■ Records drawn from a dataset ■
+ + + + +

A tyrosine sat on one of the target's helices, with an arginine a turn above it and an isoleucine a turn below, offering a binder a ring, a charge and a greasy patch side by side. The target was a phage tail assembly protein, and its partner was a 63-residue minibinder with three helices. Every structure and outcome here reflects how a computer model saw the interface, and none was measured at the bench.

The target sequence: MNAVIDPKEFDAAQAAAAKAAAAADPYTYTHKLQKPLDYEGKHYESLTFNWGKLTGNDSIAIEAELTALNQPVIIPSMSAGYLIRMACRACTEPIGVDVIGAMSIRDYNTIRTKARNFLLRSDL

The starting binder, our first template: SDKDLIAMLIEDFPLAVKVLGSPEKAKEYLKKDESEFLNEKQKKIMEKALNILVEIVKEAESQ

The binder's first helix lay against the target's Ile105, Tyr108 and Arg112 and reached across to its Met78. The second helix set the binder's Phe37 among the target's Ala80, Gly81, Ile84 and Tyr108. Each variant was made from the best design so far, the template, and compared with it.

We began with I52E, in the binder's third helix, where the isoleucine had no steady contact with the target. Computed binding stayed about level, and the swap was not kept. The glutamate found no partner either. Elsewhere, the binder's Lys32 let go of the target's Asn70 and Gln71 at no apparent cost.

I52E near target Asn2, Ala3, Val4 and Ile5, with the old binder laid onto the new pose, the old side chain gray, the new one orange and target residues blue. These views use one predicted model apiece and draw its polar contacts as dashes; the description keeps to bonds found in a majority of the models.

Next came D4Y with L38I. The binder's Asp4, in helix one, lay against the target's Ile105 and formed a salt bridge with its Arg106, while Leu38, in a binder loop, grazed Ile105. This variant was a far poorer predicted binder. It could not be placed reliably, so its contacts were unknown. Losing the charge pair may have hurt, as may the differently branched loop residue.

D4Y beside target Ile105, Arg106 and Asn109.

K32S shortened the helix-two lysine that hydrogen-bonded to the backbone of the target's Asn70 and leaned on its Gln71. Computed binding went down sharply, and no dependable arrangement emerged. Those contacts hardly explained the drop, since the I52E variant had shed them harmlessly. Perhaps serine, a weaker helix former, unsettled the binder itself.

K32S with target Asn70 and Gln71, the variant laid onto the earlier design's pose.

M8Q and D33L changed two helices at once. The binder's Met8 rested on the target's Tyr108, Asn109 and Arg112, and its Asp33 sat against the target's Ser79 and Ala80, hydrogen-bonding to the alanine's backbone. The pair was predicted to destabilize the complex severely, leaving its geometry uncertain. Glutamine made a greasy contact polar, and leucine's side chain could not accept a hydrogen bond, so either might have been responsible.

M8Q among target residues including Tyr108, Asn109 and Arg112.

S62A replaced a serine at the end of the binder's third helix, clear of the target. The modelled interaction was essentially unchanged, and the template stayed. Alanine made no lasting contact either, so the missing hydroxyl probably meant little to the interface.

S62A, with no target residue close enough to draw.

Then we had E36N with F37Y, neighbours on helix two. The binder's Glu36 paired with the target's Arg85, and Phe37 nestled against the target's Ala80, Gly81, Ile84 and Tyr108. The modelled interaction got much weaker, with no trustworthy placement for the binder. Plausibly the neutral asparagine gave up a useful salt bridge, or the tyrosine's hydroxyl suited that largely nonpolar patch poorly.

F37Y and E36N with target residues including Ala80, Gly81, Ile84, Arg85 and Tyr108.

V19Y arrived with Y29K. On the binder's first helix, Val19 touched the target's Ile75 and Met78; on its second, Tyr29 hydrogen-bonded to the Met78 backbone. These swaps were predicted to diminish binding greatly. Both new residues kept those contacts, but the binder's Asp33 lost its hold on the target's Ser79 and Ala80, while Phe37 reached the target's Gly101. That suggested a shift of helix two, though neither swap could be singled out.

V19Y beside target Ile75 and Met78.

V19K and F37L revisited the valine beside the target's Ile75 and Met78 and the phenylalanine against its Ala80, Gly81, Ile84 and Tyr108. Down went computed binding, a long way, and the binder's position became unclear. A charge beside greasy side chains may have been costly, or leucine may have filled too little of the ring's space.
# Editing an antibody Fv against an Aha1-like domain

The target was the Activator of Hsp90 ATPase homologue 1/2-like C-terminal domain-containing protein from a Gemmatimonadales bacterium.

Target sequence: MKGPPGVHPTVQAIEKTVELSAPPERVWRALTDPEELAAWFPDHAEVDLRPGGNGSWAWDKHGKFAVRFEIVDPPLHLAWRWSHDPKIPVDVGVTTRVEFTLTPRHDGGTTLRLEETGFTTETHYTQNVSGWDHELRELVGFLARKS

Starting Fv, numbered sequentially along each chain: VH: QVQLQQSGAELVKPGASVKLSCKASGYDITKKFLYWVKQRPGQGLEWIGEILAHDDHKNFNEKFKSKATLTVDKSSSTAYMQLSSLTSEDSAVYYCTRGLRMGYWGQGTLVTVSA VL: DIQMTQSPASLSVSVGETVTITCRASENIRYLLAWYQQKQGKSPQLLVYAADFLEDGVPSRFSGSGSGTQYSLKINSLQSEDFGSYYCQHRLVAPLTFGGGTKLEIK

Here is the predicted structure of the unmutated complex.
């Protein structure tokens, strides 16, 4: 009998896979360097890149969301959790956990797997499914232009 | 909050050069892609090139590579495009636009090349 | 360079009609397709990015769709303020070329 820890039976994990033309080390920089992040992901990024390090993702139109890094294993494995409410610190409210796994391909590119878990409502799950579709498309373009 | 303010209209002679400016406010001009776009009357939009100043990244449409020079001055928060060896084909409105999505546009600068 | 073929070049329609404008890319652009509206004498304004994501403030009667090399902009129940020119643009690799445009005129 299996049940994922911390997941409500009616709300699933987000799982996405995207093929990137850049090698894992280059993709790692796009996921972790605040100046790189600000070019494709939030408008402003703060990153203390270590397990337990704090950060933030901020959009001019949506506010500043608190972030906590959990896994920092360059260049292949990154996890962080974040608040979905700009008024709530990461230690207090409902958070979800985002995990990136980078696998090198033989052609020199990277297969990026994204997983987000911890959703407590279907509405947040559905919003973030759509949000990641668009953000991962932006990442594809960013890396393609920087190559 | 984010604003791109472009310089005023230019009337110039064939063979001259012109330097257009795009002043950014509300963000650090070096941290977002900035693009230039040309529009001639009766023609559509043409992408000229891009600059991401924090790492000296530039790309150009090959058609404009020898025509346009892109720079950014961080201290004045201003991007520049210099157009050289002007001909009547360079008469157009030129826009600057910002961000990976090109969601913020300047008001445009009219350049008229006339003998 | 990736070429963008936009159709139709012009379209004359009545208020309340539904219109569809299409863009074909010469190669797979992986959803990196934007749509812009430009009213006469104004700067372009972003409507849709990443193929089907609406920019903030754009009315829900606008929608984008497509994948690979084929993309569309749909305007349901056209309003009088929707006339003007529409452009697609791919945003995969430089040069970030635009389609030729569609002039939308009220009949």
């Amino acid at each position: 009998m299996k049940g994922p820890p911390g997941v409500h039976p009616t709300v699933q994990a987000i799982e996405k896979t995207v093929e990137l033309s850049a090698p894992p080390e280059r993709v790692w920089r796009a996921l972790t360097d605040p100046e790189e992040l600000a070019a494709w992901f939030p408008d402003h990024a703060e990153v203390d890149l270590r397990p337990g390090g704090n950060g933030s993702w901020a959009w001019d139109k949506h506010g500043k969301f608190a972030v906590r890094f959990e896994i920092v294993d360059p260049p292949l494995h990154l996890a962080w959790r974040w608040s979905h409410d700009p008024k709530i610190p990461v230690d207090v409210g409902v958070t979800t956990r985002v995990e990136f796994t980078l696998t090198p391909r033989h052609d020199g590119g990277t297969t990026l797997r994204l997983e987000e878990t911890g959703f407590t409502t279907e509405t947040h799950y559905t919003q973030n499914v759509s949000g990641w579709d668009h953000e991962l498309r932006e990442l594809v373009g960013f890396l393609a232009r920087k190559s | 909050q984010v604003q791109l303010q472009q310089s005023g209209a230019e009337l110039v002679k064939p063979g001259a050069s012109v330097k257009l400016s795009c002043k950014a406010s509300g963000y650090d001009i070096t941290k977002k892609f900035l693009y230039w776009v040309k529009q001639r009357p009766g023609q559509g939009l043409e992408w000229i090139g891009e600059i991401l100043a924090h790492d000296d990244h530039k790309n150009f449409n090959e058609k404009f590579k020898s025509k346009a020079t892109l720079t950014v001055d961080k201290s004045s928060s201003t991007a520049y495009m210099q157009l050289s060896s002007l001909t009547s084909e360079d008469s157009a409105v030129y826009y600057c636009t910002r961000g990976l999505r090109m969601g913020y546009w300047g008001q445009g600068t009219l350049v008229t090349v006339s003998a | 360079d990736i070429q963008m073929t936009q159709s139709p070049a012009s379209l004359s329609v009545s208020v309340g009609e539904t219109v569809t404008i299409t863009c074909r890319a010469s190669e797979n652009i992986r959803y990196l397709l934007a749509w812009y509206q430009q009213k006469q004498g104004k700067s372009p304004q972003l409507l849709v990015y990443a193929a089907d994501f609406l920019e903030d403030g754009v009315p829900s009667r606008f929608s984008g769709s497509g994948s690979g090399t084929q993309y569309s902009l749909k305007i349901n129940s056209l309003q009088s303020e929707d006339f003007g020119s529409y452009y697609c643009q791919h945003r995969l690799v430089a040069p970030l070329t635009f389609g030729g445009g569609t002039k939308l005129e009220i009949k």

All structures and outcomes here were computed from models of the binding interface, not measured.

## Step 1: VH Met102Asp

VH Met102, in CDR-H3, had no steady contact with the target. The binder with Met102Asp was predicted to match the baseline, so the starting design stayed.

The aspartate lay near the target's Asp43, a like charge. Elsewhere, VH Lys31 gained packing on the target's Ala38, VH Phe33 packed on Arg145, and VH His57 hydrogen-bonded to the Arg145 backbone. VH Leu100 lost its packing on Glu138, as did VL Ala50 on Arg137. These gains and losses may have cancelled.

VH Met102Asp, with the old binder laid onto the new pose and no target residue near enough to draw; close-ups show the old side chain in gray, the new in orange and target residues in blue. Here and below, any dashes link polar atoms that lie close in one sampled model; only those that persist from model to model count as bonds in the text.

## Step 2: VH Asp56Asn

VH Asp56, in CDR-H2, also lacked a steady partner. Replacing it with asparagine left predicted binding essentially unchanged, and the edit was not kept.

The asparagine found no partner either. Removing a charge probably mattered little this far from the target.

+ + + + +

■ Task to complete ■
Write out, exactly as they appear, the lines from the one containing "VH Asp56, in" through the last line of the records above, both included, and nothing more.

■ Reply to the exercise ■
VH Asp56, in CDR-H2, also lacked a steady partner. Replacing it with asparagine left predicted binding essentially unchanged, and the edit was not kept.

The asparagine found no partner either. Removing a charge probably mattered little this far from the target.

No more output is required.